Float Pool, CNA

Published

I have been trying to find a full time job right now, but really no luck. I have tried places from surgery, to central sterile tech, to even an environmental aide, but still I get denied. What's funny is that I have had 7 years experience working at a hospital, a first time job at a hospital of all places, and I still get denied. I don't understand what the employees are looking for, because I have plenty of experience in the healthcare field. What's funny is that I applied to the places even the hospital where I work at!

But after some thinking, I decided to apply for float pool. Why, because I have lots of experience in floating.

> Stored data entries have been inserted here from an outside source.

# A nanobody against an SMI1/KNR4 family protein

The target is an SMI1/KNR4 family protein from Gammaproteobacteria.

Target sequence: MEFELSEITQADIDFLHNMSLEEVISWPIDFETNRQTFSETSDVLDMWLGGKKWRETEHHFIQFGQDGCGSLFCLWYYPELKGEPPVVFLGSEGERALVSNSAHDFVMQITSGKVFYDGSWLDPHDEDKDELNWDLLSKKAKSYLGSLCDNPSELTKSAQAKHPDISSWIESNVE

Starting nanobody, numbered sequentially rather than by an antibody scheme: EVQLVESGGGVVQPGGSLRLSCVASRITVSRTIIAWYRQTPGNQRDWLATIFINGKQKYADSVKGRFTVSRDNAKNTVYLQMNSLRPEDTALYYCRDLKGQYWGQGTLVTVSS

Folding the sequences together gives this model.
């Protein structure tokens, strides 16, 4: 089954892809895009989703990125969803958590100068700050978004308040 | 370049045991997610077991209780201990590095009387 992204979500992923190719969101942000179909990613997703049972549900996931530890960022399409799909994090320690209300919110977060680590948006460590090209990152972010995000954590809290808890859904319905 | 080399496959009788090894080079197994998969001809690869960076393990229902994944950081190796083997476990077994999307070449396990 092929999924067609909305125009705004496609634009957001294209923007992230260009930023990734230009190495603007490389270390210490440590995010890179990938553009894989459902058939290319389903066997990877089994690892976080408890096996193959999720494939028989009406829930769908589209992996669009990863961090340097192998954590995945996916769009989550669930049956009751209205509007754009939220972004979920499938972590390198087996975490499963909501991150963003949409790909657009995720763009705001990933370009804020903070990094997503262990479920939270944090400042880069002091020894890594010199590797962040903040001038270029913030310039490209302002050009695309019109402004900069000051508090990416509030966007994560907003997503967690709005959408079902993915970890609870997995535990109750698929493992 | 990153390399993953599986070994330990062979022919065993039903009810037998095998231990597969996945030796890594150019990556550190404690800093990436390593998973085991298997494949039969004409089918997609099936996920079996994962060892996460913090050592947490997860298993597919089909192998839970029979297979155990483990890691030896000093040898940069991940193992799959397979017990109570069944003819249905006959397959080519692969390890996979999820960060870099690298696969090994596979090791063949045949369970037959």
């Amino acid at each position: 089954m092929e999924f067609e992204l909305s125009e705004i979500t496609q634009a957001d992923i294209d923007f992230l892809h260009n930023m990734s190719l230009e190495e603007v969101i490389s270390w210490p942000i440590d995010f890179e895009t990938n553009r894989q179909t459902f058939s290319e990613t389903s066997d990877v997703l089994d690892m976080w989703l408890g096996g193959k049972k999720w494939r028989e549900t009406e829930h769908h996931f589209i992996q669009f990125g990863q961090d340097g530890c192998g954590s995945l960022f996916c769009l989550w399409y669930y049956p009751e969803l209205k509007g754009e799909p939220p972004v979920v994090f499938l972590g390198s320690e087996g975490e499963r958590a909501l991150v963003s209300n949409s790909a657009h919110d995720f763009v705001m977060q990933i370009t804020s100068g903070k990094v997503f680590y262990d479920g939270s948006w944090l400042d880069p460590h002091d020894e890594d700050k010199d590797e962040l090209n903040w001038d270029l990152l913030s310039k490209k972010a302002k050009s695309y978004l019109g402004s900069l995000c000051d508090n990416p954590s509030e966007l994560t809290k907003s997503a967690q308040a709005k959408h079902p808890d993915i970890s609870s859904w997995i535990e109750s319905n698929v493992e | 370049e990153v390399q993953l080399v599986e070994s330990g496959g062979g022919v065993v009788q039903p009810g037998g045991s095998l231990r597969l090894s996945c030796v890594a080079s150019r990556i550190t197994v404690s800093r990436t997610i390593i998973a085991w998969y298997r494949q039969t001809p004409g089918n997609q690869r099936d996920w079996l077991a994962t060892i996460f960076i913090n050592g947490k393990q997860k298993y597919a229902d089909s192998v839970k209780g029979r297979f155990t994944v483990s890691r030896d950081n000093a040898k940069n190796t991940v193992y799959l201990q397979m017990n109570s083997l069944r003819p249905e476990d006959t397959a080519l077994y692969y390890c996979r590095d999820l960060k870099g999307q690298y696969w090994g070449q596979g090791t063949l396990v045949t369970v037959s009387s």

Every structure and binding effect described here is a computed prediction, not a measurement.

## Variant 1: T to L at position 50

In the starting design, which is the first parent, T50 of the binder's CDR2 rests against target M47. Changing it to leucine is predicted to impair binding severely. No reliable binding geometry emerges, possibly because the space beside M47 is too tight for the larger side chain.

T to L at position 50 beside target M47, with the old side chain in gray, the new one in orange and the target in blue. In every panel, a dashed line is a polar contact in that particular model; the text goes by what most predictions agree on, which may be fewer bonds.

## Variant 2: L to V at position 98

On my unit before I transitioned to another job, I was floated once every week to another unit. The first time I did that, it was hard, because the unit I worked at was a rehab unit, and it was a WHOLE different experience. In rehab, I only took vitals once every 12 hours and had to round. It was a laid back floor, even if it was busy. And I usually had a few patients, but when I floated, I had about 15 patients, and I had to take vitals every four hours, which was hard. I hated floating when I first started, but in time, I got in the routine of it, and there were times where I wanted to float instead of being on my unit. Especially days on weekend, because I had to get almost all of my patients ready for weekend therapy, and it was pretty bad. That's one of the reasons why I will NOT work as a day cna anymore.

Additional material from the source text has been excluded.